- Education: Brigham Young University (BA) Stanford University (PhD)
- Years active: 1972-present
- Political party: Republican

= Gary Lawrence =

American opinion pollster

Gary C. Lawrence is an American opinion pollster.

== Biography ==

=== Personal life ===
Lawrence received a B.A. in political science from Brigham Young University and a PhD in public affairs communication from Stanford University in 1972. Lawrence has spoken positively of his experiences at Stanford due to the enjoyably rigorous discussions he took part in, noting that he was the only Mormon, Republican, and conservative in his department, and thus he easily got into debates. As a devout Latter-day Saint, he has served in various official positions, such as being a missionary in Germany, a bishop, and a temple ordinance worker. He runs a polling company called Lawrence Research in Santa Ana, California.

=== Public opinions research ===
He conducted a poll in the spring of 2007 to investigate public perceptions of Latter-day Saints in the United States. He subsequently published a book in 2008 entitled How Americans View Mormonism: Seven Steps to Improve Our Image. When looking at the data concerning negative perceptions of Mormons, the book found that among the non-Mormon public...

- 43% believed that the LDS Church treats women as second-class citizens
- 39% thought that Mormons use pressure tactics
- 38% had said that the church is pushy
- 16% saw the church as racist
- 16% said that it is a “church to be feared"

The book also found that only 5% of non-Mormons said that they would be willing to seriously investigate the Church's claims.
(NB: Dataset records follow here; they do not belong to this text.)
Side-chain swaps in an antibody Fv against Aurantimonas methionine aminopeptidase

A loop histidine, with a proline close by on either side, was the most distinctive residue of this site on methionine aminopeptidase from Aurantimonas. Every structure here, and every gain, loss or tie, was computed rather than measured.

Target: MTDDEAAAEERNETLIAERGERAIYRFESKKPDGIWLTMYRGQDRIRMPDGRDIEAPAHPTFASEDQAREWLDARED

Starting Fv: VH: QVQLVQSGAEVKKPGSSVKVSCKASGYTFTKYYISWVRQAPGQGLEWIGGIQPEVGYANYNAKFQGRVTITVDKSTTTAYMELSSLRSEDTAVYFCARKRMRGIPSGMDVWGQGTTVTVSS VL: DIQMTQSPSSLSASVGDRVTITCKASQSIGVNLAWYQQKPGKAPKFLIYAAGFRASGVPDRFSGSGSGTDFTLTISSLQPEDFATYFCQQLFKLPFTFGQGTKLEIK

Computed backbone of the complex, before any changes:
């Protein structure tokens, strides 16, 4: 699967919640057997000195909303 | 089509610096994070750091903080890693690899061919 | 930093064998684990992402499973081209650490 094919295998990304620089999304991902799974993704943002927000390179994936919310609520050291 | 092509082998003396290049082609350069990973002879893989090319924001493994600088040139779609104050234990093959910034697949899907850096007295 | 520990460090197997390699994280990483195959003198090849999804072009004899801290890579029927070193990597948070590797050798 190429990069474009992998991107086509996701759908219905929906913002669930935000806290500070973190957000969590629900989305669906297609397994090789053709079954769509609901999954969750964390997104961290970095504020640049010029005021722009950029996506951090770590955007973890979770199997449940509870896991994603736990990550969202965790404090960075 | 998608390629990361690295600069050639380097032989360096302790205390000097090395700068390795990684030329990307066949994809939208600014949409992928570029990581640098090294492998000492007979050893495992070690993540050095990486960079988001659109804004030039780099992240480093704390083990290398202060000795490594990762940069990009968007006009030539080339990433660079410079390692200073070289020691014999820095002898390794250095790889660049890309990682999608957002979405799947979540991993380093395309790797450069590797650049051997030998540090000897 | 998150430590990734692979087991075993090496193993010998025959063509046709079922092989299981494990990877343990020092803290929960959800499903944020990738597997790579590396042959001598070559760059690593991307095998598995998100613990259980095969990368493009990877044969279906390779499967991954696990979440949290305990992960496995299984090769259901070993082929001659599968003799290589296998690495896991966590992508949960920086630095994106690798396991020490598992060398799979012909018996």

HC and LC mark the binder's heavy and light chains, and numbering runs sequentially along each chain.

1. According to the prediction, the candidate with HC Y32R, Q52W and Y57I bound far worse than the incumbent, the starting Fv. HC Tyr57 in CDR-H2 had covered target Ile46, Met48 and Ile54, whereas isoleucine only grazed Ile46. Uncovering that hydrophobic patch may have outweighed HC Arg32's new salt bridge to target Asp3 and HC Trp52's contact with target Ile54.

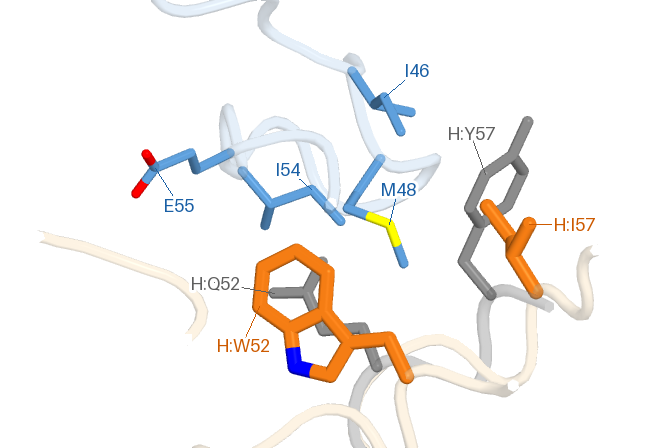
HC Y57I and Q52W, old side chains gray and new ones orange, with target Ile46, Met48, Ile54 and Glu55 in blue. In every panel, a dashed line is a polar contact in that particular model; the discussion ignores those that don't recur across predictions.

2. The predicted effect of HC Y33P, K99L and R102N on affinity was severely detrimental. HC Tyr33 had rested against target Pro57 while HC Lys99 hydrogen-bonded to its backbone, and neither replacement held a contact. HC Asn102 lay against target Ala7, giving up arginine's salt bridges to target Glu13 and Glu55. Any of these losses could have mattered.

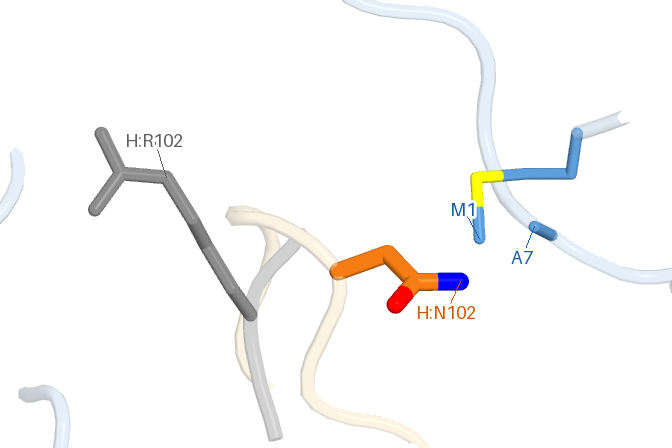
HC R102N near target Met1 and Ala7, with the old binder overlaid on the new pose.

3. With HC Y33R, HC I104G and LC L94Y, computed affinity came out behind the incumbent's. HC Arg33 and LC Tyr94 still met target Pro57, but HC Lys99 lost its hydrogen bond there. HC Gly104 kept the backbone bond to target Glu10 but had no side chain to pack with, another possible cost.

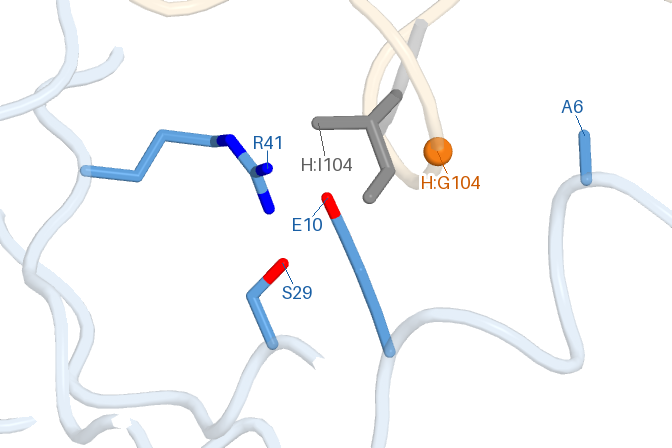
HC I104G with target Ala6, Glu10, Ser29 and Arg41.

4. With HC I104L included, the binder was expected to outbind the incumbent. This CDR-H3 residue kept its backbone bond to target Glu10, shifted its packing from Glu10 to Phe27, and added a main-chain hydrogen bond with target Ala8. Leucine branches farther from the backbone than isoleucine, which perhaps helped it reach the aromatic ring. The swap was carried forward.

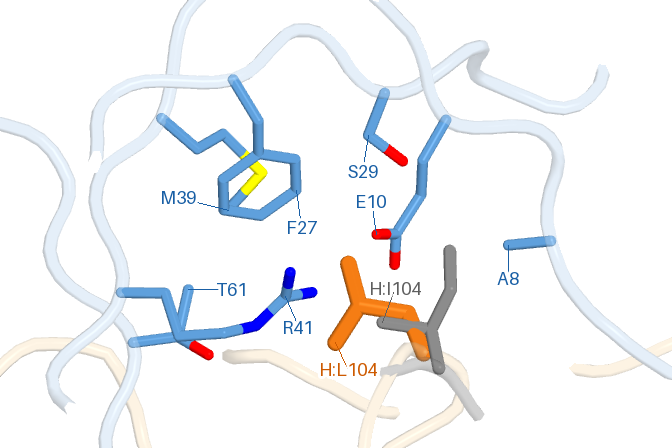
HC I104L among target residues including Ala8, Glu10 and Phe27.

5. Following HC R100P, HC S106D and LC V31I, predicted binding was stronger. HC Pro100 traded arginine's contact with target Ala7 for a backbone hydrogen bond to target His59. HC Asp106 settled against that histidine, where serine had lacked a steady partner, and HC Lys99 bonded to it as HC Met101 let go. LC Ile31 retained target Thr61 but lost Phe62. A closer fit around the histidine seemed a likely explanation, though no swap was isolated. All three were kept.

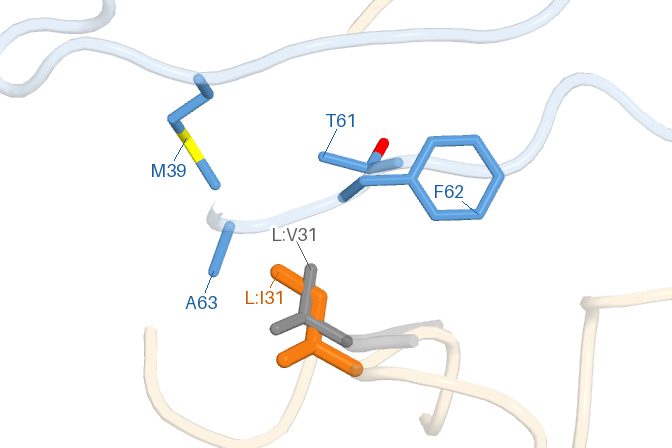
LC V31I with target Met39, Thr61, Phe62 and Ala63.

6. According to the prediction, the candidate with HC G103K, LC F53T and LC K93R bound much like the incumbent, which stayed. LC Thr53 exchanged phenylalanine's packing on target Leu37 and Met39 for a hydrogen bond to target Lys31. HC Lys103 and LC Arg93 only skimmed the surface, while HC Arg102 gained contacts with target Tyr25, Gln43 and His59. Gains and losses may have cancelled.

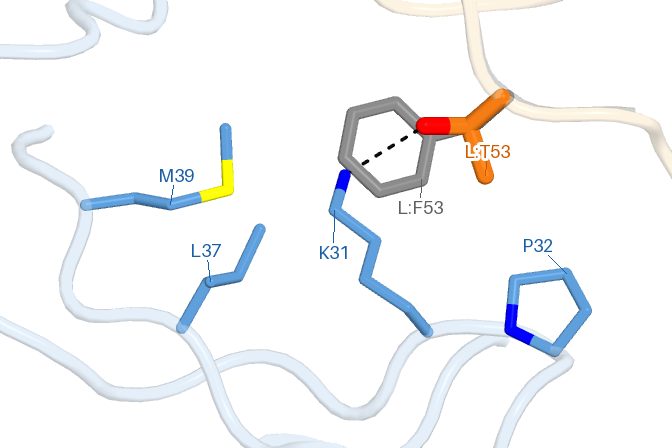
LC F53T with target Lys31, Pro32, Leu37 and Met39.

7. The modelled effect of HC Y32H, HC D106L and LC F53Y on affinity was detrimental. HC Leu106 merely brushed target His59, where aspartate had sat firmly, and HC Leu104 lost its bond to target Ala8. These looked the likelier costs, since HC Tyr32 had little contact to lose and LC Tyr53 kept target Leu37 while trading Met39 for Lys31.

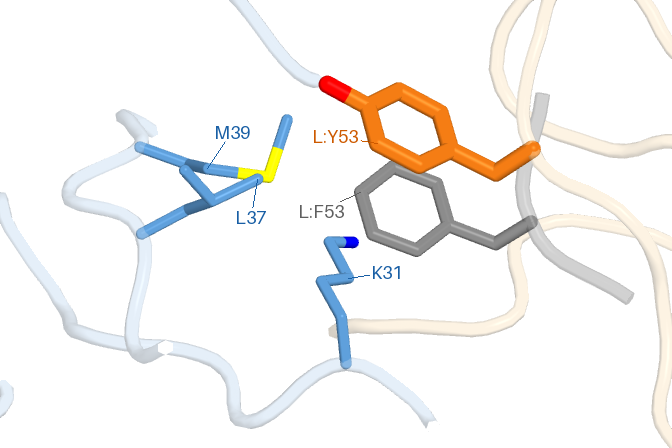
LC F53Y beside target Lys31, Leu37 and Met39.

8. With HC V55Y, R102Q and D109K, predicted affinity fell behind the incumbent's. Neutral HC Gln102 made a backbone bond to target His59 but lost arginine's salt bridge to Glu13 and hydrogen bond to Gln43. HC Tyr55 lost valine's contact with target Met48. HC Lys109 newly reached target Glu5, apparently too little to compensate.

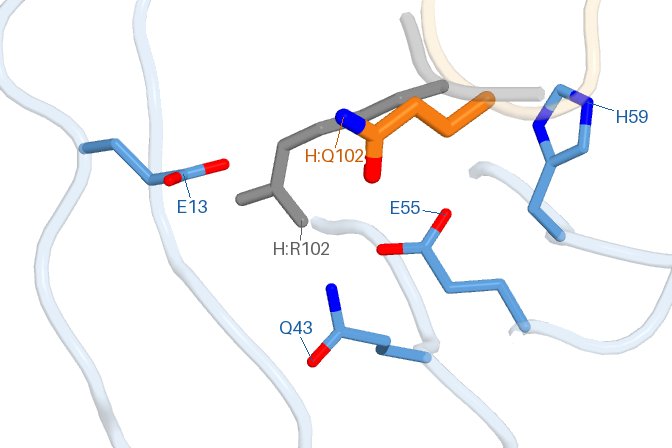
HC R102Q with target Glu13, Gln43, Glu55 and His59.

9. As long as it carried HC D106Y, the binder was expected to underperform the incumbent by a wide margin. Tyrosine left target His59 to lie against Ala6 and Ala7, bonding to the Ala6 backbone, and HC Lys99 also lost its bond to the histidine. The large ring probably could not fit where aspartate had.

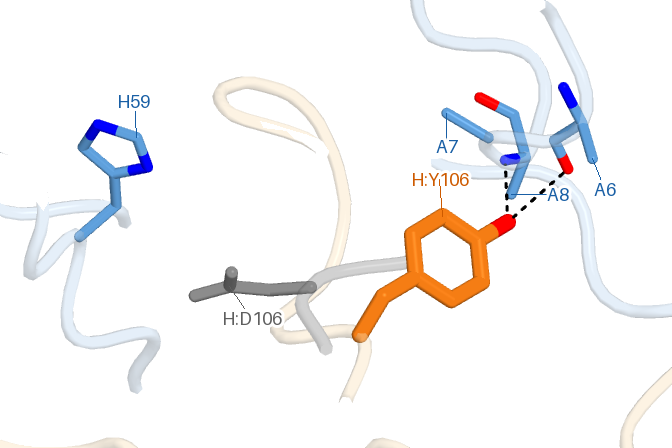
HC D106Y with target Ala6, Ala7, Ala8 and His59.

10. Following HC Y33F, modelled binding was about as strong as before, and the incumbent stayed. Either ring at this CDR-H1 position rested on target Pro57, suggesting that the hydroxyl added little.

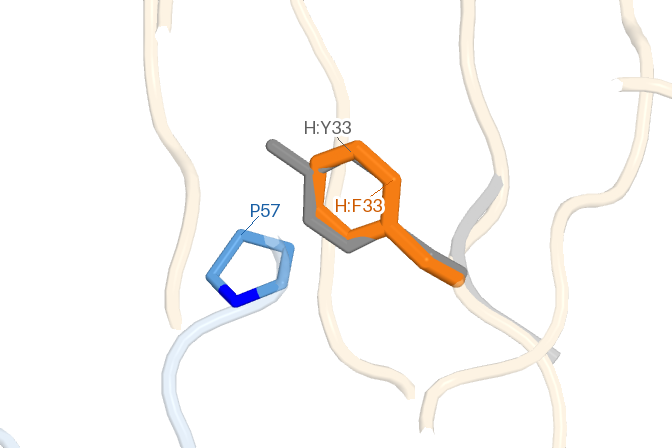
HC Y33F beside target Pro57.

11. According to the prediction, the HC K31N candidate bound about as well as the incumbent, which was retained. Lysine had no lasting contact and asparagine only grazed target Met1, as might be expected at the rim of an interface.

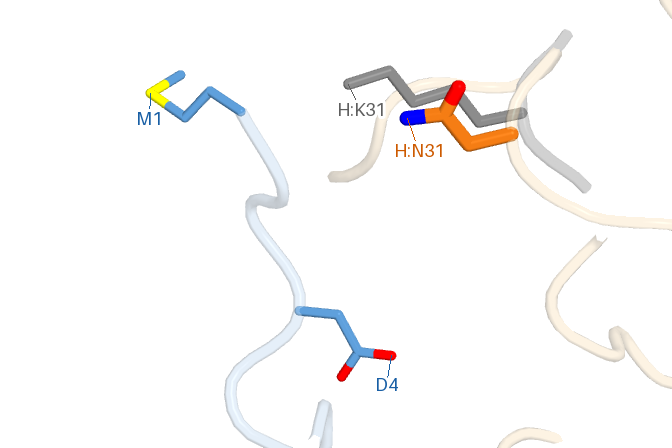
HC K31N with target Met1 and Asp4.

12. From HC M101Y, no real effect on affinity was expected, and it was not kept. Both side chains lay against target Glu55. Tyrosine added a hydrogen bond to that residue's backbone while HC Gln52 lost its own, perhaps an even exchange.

The research indicated that non-Mormons generally did not know much about Mormon beliefs, finding, for instance, that only 23% could correctly identify the LDS understanding of the Trinity. In spite of this, the book indicated that almost half of all Americans knew an active member of the LDS church, up to 71% have seen LDS ads on TV, and almost two-thirds have been approached by a Mormon missionary at some point.

Among the book's "seven-step improvement regime" are calls for Mormons to "listen before commenting," using less LDS-specific jargon, speaking plainly, following the Golden Rule, and removing "pressure tactics" from missionary outreach. He elaborated by saying that Mormons must remind the public that "force has no place in the church," and that they are committed to freedom of choice and the related principle of free agency."

=== Politics ===
During the 2008 controversy surrounding California's Proposition 8, which would outlaw same-sex marriage in the state, Lawrence published an online article for Meridian Magazine in which he said that "the new battle field" in the war in Heaven was now California, and further proclaimed that Lucifer employed appeals to equality and sympathy in order to win over converts. Lawrence explained that "if the arguments used in the war in heaven were persuasive enough to draw billions of God's spirit children away from him, why should we not expect them to be used on the present battlefield?" He further said that "the same minions cast out from the Father's presence still remember what worked up there." Lawrence continued to publish articles on spiritual and socio-political topics.